Copy out the records in full, word for word, without pictures.

BEGIN Material to process

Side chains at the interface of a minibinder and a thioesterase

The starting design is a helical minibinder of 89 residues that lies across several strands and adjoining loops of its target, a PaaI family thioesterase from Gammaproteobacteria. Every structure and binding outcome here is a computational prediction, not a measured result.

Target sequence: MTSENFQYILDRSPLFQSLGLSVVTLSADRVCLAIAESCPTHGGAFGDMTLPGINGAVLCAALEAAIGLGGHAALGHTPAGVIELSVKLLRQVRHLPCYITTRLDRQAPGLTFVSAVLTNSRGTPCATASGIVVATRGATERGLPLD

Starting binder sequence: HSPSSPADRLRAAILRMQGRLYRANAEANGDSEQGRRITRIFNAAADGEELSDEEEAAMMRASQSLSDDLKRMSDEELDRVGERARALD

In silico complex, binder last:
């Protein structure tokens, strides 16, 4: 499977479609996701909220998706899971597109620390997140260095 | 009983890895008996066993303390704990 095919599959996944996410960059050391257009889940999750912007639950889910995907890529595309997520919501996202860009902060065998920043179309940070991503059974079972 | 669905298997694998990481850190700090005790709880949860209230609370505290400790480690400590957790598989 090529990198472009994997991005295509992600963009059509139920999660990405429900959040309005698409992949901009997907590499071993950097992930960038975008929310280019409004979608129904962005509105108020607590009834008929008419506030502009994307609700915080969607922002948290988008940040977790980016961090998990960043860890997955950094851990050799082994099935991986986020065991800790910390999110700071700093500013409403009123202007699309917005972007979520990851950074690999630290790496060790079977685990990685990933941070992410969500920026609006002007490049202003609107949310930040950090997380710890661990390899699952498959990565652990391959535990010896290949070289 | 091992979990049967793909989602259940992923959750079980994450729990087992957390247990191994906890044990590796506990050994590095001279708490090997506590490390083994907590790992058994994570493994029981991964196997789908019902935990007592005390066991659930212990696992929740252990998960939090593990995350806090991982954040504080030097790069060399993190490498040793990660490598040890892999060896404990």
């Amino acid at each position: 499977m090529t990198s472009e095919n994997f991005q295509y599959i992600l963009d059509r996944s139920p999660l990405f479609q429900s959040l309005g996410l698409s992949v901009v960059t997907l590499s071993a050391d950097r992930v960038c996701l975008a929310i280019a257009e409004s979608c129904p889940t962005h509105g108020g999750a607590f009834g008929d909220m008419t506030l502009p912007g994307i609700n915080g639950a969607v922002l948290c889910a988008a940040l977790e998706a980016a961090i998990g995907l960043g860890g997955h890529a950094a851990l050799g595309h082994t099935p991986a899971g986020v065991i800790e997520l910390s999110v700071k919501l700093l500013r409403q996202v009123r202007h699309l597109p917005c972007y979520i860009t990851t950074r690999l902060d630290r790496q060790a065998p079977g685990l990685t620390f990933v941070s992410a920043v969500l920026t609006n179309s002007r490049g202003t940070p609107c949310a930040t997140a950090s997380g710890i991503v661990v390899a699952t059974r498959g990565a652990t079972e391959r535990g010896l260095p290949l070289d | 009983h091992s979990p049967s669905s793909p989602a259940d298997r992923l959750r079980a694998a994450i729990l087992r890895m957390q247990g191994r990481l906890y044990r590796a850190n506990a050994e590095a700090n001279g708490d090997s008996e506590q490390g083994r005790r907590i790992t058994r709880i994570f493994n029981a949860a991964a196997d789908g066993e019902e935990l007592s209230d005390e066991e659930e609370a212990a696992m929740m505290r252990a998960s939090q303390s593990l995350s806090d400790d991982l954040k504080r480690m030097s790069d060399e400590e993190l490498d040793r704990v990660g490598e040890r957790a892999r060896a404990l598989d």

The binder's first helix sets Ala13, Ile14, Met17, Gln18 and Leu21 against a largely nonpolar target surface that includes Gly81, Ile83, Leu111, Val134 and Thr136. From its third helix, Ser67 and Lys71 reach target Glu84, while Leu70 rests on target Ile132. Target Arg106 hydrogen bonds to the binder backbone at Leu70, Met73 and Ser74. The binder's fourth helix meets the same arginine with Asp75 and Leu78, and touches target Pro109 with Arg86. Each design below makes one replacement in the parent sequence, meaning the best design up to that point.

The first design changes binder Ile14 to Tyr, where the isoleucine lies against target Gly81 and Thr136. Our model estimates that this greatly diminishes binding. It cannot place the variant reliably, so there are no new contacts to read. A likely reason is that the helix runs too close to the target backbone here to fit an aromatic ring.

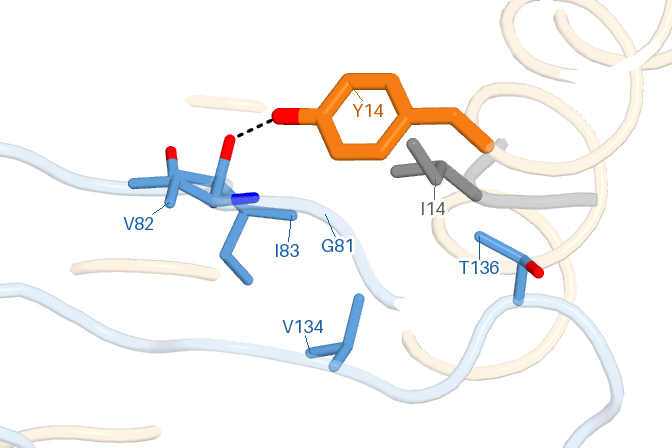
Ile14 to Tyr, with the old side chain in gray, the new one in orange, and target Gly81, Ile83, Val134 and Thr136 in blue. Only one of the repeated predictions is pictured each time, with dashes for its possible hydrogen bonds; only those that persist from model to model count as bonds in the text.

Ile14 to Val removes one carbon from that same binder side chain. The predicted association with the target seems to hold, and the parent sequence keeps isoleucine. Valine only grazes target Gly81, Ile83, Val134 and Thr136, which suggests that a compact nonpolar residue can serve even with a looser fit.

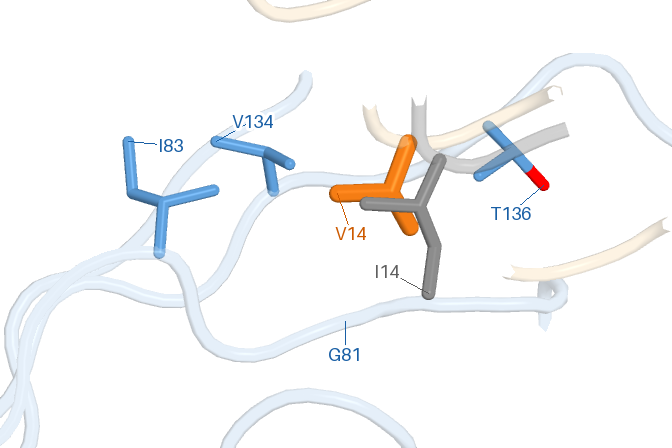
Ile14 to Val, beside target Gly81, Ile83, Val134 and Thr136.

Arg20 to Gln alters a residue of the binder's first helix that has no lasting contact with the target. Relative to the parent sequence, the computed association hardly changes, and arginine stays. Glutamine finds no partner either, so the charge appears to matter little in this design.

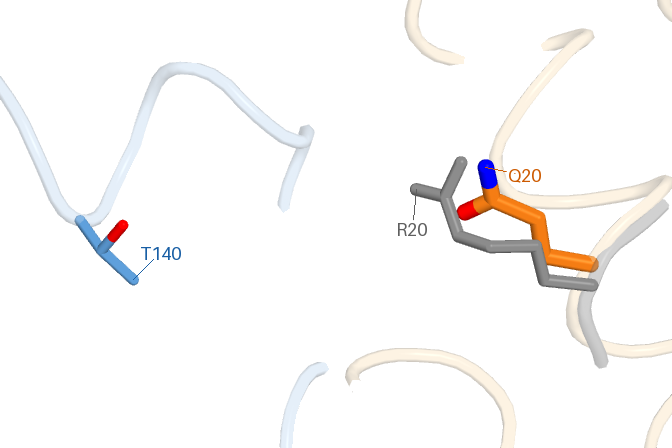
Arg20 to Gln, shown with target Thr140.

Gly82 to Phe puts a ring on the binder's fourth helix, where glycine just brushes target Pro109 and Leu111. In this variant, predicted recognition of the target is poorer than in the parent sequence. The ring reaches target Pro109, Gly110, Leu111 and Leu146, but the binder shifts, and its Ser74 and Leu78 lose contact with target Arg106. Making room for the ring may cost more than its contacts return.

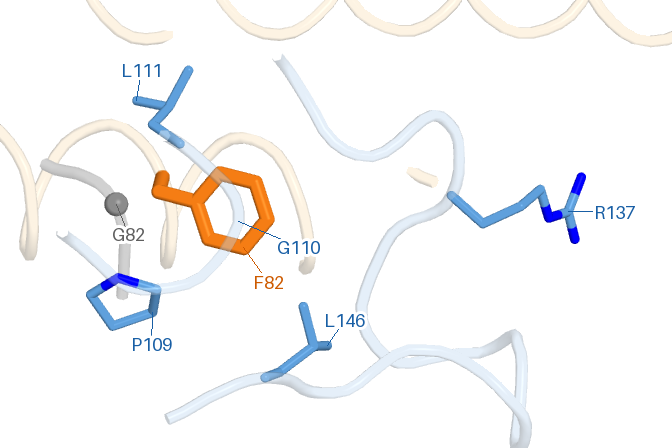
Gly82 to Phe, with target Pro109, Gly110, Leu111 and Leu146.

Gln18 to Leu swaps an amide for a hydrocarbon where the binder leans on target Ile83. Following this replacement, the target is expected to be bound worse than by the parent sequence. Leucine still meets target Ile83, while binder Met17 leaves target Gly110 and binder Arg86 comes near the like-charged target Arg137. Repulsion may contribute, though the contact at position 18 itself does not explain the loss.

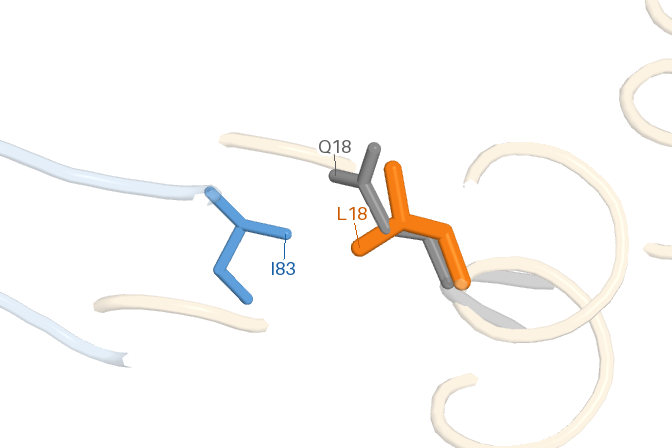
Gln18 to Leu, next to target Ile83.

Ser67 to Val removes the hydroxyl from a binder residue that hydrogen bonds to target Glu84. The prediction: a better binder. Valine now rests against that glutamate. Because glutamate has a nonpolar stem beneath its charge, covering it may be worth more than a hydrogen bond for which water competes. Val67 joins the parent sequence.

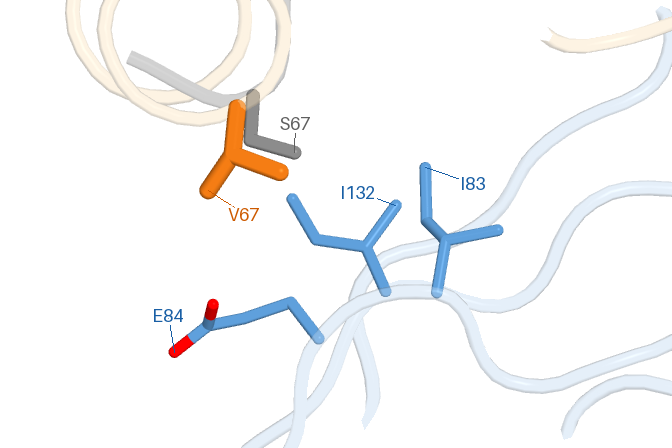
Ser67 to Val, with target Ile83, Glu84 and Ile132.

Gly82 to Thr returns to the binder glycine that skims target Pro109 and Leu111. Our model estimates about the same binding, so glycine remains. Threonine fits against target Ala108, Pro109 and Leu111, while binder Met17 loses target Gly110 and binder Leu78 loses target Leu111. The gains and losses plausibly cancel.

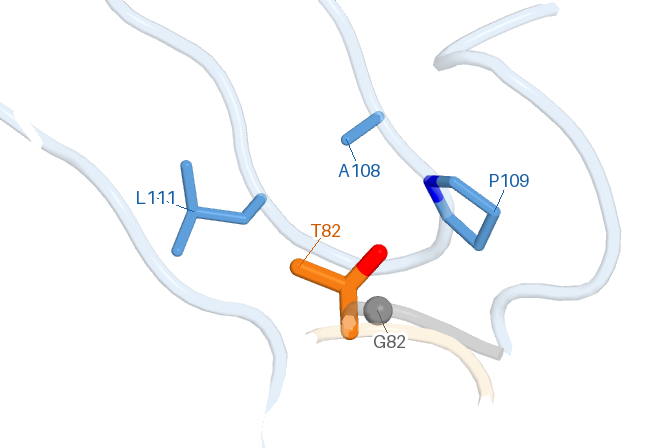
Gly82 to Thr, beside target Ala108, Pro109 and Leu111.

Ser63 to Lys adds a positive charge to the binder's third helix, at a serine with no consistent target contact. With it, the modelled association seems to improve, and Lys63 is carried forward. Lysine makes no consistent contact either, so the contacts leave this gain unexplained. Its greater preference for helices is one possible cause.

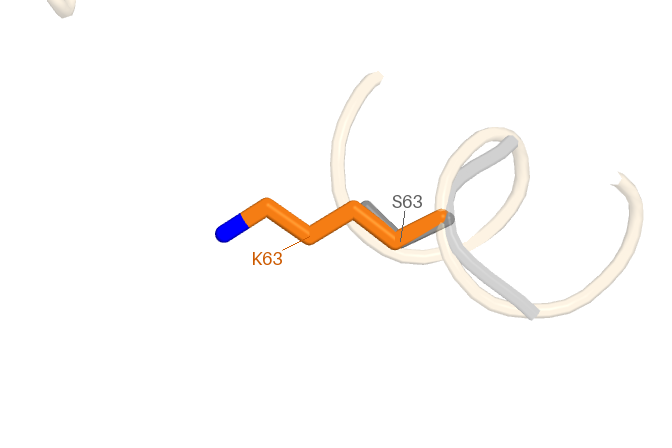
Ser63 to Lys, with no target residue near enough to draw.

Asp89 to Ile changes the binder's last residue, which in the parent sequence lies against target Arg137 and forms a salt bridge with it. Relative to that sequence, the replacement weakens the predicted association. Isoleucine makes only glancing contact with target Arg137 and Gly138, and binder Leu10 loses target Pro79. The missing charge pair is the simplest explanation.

END Material to process

■ Task response ■
Side chains at the interface of a minibinder and a thioesterase

The starting design is a helical minibinder of 89 residues that lies across several strands and adjoining loops of its target, a PaaI family thioesterase from Gammaproteobacteria. Every structure and binding outcome here is a computational prediction, not a measured result.

Target sequence: MTSENFQYILDRSPLFQSLGLSVVTLSADRVCLAIAESCPTHGGAFGDMTLPGINGAVLCAALEAAIGLGGHAALGHTPAGVIELSVKLLRQVRHLPCYITTRLDRQAPGLTFVSAVLTNSRGTPCATASGIVVATRGATERGLPLD

Starting binder sequence: HSPSSPADRLRAAILRMQGRLYRANAEANGDSEQGRRITRIFNAAADGEELSDEEEAAMMRASQSLSDDLKRMSDEELDRVGERARALD

In silico complex, binder last:
């Protein structure tokens, strides 16, 4: 499977479609996701909220998706899971597109620390997140260095 | 009983890895008996066993303390704990 095919599959996944996410960059050391257009889940999750912007639950889910995907890529595309997520919501996202860009902060065998920043179309940070991503059974079972 | 669905298997694998990481850190700090005790709880949860209230609370505290400790480690400590957790598989 090529990198472009994997991005295509992600963009059509139920999660990405429900959040309005698409992949901009997907590499071993950097992930960038975008929310280019409004979608129904962005509105108020607590009834008929008419506030502009994307609700915080969607922002948290988008940040977790980016961090998990960043860890997955950094851990050799082994099935991986986020065991800790910390999110700071700093500013409403009123202007699309917005972007979520990851950074690999630290790496060790079977685990990685990933941070992410969500920026609006002007490049202003609107949310930040950090997380710890661990390899699952498959990565652990391959535990010896290949070289 | 091992979990049967793909989602259940992923959750079980994450729990087992957390247990191994906890044990590796506990050994590095001279708490090997506590490390083994907590790992058994994570493994029981991964196997789908019902935990007592005390066991659930212990696992929740252990998960939090593990995350806090991982954040504080030097790069060399993190490498040793990660490598040890892999060896404990």
């Amino acid at each position: 499977m090529t990198s472009e095919n994997f991005q295509y599959i992600l963009d059509r996944s139920p999660l990405f479609q429900s959040l309005g996410l698409s992949v901009v960059t997907l590499s071993a050391d950097r992930v960038c996701l975008a929310i280019a257009e409004s979608c129904p889940t962005h509105g108020g999750a607590f009834g008929d909220m008419t506030l502009p912007g994307i609700n915080g639950a969607v922002l948290c889910a988008a940040l977790e998706a980016a961090i998990g995907l960043g860890g997955h890529a950094a851990l050799g595309h082994t099935p991986a899971g986020v065991i800790e997520l910390s999110v700071k919501l700093l500013r409403q996202v009123r202007h699309l597109p917005c972007y979520i860009t990851t950074r690999l902060d630290r790496q060790a065998p079977g685990l990685t620390f990933v941070s992410a920043v969500l920026t609006n179309s002007r490049g202003t940070p609107c949310a930040t997140a950090s997380g710890i991503v661990v390899a699952t059974r498959g990565a652990t079972e391959r535990g010896l260095p290949l070289d | 009983h091992s979990p049967s669905s793909p989602a259940d298997r992923l959750r079980a694998a994450i729990l087992r890895m957390q247990g191994r990481l906890y044990r590796a850190n506990a050994e590095a700090n001279g708490d090997s008996e506590q490390g083994r005790r907590i790992t058994r709880i994570f493994n029981a949860a991964a196997d789908g066993e019902e935990l007592s209230d005390e066991e659930e609370a212990a696992m929740m505290r252990a998960s939090q303390s593990l995350s806090d400790d991982l954040k504080r480690m030097s790069d060399e400590e993190l490498d040793r704990v990660g490598e040890r957790a892999r060896a404990l598989d």

The binder's first helix sets Ala13, Ile14, Met17, Gln18 and Leu21 against a largely nonpolar target surface that includes Gly81, Ile83, Leu111, Val134 and Thr136. From its third helix, Ser67 and Lys71 reach target Glu84, while Leu70 rests on target Ile132. Target Arg106 hydrogen bonds to the binder backbone at Leu70, Met73 and Ser74. The binder's fourth helix meets the same arginine with Asp75 and Leu78, and touches target Pro109 with Arg86. Each design below makes one replacement in the parent sequence, meaning the best design up to that point.

The first design changes binder Ile14 to Tyr, where the isoleucine lies against target Gly81 and Thr136. Our model estimates that this greatly diminishes binding. It cannot place the variant reliably, so there are no new contacts to read. A likely reason is that the helix runs too close to the target backbone here to fit an aromatic ring.

Ile14 to Tyr, with the old side chain in gray, the new one in orange, and target Gly81, Ile83, Val134 and Thr136 in blue. Only one of the repeated predictions is pictured each time, with dashes for its possible hydrogen bonds; only those that persist from model to model count as bonds in the text.

Ile14 to Val removes one carbon from that same binder side chain. The predicted association with the target seems to hold, and the parent sequence keeps isoleucine. Valine only grazes target Gly81, Ile83, Val134 and Thr136, which suggests that a compact nonpolar residue can serve even with a looser fit.

Ile14 to Val, beside target Gly81, Ile83, Val134 and Thr136.

Arg20 to Gln alters a residue of the binder's first helix that has no lasting contact with the target. Relative to the parent sequence, the computed association hardly changes, and arginine stays. Glutamine finds no partner either, so the charge appears to matter little in this design.

Arg20 to Gln, shown with target Thr140.

Gly82 to Phe puts a ring on the binder's fourth helix, where glycine just brushes target Pro109 and Leu111. In this variant, predicted recognition of the target is poorer than in the parent sequence. The ring reaches target Pro109, Gly110, Leu111 and Leu146, but the binder shifts, and its Ser74 and Leu78 lose contact with target Arg106. Making room for the ring may cost more than its contacts return.

Gly82 to Phe, with target Pro109, Gly110, Leu111 and Leu146.

Gln18 to Leu swaps an amide for a hydrocarbon where the binder leans on target Ile83. Following this replacement, the target is expected to be bound worse than by the parent sequence. Leucine still meets target Ile83, while binder Met17 leaves target Gly110 and binder Arg86 comes near the like-charged target Arg137. Repulsion may contribute, though the contact at position 18 itself does not explain the loss.

Gln18 to Leu, next to target Ile83.

Ser67 to Val removes the hydroxyl from a binder residue that hydrogen bonds to target Glu84. The prediction: a better binder. Valine now rests against that glutamate. Because glutamate has a nonpolar stem beneath its charge, covering it may be worth more than a hydrogen bond for which water competes. Val67 joins the parent sequence.

Ser67 to Val, with target Ile83, Glu84 and Ile132.

Gly82 to Thr returns to the binder glycine that skims target Pro109 and Leu111. Our model estimates about the same binding, so glycine remains. Threonine fits against target Ala108, Pro109 and Leu111, while binder Met17 loses target Gly110 and binder Leu78 loses target Leu111. The gains and losses plausibly cancel.

Gly82 to Thr, beside target Ala108, Pro109 and Leu111.

Ser63 to Lys adds a positive charge to the binder's third helix, at a serine with no consistent target contact. With it, the modelled association seems to improve, and Lys63 is carried forward. Lysine makes no consistent contact either, so the contacts leave this gain unexplained. Its greater preference for helices is one possible cause.

Ser63 to Lys, with no target residue near enough to draw.

Asp89 to Ile changes the binder's last residue, which in the parent sequence lies against target Arg137 and forms a salt bridge with it. Relative to that sequence, the replacement weakens the predicted association. Isoleucine makes only glancing contact with target Arg137 and Gly138, and binder Leu10 loses target Pro79. The missing charge pair is the simplest explanation.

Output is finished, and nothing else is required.